___ MATERIAL FOR THIS TASK ___

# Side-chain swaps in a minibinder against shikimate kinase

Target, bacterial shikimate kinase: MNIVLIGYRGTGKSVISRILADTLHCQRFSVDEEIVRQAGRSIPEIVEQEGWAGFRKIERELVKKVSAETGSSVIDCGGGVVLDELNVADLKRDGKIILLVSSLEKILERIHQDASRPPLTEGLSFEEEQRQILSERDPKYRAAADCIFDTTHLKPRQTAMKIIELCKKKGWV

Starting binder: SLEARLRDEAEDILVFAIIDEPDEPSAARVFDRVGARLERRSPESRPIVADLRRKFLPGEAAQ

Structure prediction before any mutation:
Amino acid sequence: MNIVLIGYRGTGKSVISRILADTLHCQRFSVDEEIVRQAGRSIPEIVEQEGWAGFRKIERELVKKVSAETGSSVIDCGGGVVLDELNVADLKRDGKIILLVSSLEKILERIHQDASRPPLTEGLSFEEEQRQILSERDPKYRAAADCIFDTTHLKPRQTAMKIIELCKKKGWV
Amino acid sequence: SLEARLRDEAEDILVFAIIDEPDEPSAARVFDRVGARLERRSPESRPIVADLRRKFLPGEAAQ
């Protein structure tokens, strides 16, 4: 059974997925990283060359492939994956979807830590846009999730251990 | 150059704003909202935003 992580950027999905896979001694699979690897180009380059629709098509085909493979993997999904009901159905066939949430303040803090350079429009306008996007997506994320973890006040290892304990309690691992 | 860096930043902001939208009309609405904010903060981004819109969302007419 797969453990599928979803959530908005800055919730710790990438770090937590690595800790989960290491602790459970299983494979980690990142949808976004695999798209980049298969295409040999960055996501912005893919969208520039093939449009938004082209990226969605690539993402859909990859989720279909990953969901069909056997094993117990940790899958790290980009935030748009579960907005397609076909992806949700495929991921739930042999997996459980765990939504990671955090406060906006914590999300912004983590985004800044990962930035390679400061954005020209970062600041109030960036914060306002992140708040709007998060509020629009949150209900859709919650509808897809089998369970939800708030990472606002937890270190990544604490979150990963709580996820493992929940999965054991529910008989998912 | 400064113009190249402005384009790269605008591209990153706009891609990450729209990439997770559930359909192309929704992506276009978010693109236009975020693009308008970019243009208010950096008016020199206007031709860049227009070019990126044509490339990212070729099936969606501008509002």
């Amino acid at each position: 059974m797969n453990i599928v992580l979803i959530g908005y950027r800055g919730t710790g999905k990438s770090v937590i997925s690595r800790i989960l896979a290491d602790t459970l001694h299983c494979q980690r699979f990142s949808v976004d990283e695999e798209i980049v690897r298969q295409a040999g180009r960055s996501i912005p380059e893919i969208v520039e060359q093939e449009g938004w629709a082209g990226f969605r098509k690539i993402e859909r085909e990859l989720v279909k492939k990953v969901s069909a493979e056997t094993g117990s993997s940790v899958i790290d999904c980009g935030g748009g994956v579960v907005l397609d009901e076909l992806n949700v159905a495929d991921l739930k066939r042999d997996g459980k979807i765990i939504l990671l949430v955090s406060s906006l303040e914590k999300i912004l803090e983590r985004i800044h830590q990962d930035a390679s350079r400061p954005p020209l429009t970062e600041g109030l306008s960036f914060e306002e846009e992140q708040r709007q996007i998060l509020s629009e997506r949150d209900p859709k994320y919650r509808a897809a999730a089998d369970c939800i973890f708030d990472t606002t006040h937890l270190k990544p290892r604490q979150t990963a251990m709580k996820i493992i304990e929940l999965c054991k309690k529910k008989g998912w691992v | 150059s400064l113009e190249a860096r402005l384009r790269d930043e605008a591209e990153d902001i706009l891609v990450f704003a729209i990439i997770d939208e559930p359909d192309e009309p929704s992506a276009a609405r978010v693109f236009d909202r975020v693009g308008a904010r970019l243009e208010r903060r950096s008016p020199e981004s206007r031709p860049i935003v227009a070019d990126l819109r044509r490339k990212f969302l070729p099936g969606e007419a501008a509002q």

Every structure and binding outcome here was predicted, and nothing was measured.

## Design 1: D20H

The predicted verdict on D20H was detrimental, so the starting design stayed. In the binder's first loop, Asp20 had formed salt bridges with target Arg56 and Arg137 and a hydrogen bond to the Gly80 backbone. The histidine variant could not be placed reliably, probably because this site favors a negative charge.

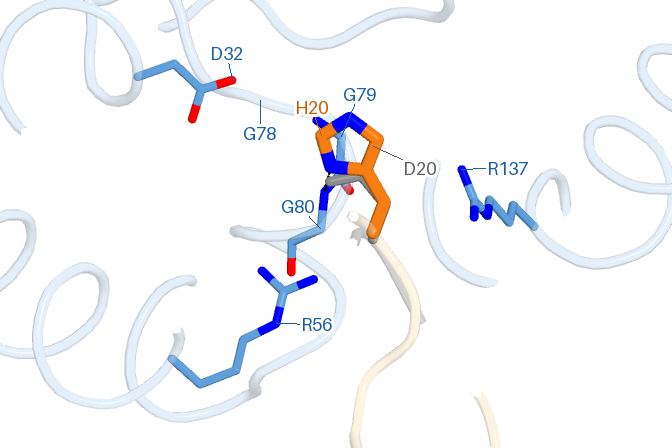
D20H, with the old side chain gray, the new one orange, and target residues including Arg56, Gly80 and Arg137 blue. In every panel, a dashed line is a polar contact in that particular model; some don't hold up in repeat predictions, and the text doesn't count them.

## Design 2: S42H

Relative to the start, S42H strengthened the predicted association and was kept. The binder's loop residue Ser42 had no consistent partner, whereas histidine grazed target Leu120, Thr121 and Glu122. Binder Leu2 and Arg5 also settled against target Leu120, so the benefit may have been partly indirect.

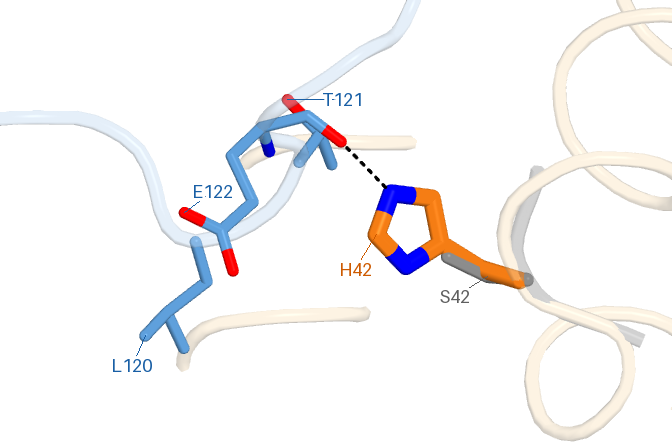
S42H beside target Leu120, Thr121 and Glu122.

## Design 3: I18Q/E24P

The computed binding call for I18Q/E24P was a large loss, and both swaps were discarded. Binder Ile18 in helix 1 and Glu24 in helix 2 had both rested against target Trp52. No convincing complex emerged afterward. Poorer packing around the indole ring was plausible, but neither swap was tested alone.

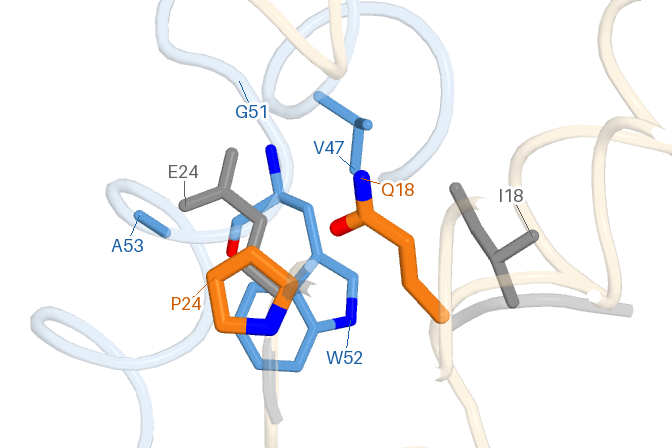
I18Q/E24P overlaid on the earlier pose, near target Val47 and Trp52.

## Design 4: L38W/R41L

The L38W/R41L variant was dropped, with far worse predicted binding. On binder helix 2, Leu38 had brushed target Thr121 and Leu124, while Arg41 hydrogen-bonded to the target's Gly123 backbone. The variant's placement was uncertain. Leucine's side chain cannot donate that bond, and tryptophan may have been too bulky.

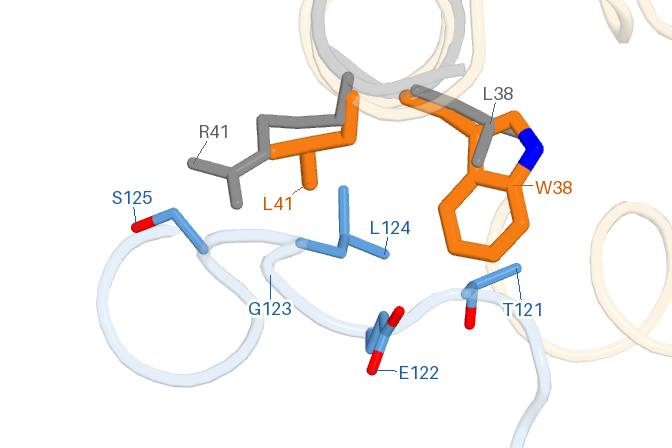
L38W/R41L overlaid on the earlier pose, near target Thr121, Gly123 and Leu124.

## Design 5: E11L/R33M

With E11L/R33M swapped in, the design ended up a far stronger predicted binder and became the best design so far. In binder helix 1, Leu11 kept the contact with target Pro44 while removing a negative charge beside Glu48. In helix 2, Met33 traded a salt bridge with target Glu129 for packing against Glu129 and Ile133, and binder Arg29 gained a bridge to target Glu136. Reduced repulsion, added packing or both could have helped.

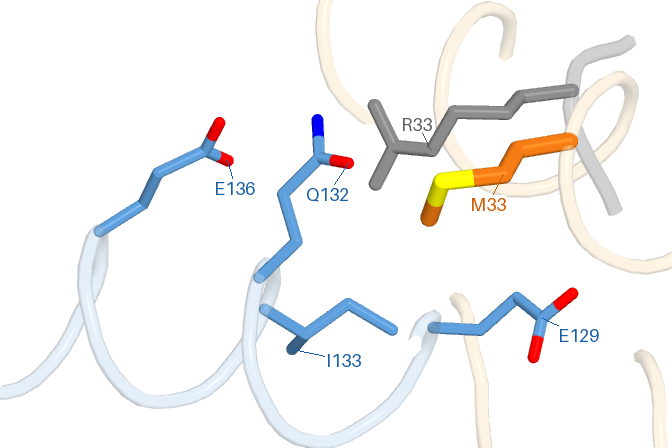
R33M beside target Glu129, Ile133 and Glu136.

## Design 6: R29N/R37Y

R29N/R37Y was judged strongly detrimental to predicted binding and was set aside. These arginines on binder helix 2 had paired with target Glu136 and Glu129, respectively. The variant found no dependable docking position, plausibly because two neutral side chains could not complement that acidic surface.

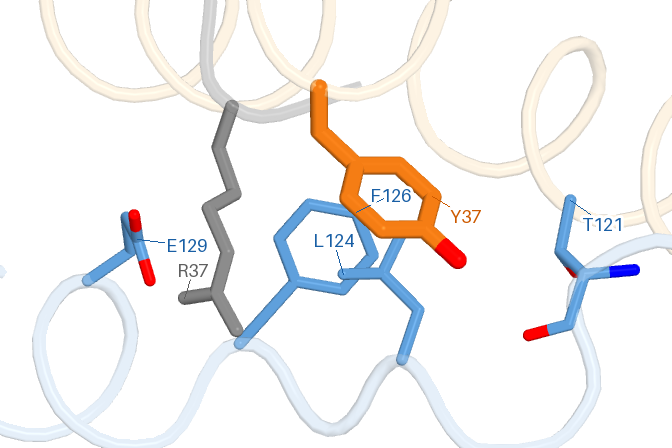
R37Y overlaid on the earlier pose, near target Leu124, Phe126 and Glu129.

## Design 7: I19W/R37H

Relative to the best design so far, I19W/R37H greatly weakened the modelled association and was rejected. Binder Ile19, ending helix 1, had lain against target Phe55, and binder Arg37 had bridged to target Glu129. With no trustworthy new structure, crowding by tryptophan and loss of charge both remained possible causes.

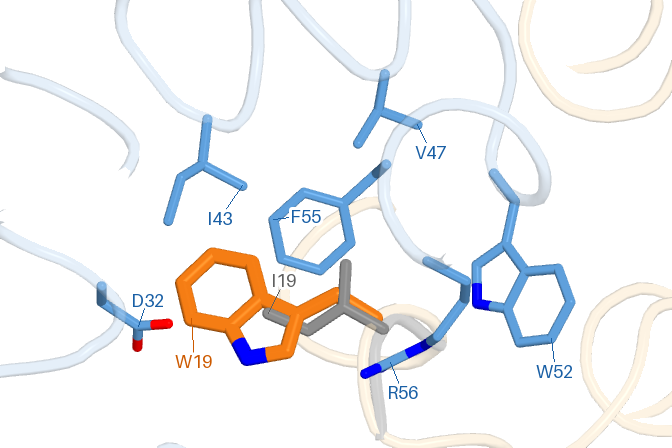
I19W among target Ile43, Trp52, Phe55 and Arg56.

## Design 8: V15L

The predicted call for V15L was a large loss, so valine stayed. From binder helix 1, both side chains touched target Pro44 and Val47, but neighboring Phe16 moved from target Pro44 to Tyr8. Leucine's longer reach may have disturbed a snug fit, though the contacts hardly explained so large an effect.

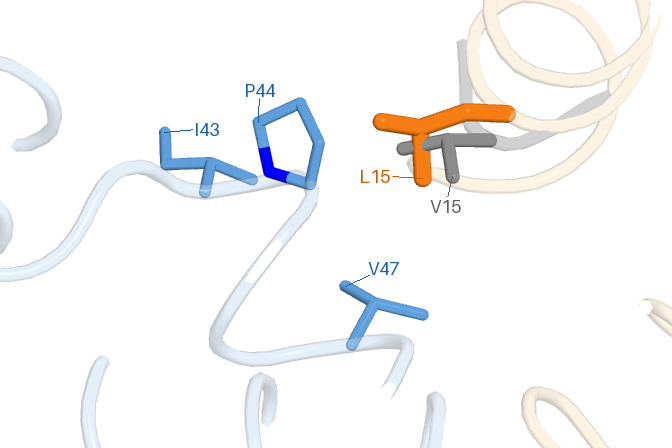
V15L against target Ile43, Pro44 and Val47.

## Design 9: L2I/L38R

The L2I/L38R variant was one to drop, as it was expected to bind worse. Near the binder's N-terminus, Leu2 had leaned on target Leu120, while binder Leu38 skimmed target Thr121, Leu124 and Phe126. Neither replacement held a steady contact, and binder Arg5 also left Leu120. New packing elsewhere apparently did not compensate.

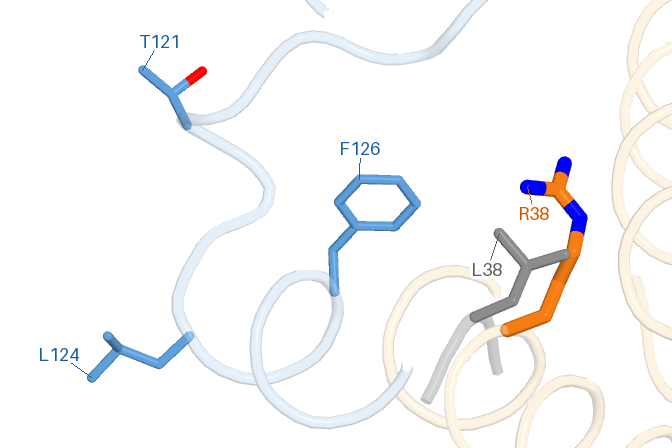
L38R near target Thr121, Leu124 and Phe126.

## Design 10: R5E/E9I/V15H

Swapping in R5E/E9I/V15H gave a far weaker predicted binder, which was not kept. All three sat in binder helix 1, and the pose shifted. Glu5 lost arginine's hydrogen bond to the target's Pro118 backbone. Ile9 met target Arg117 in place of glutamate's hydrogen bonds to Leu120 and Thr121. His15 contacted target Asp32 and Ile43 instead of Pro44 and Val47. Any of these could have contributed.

___

**WORK REQUEST:** Check every line above for the string "detrimental" and copy those that have it.

**RESPONSE TO THIS EXERCISE:**
The predicted verdict on D20H was detrimental, so the starting design stayed. In the binder's first loop, Asp20 had formed salt bridges with target Arg56 and Arg137 and a hydrogen bond to the Gly80 backbone. The histidine variant could not be placed reliably, probably because this site favors a negative charge.
R29N/R37Y was judged strongly detrimental to predicted binding and was set aside. These arginines on binder helix 2 had paired with target Glu136 and Glu129, respectively. The variant found no dependable docking position, plausibly because two neutral side chains could not complement that acidic surface.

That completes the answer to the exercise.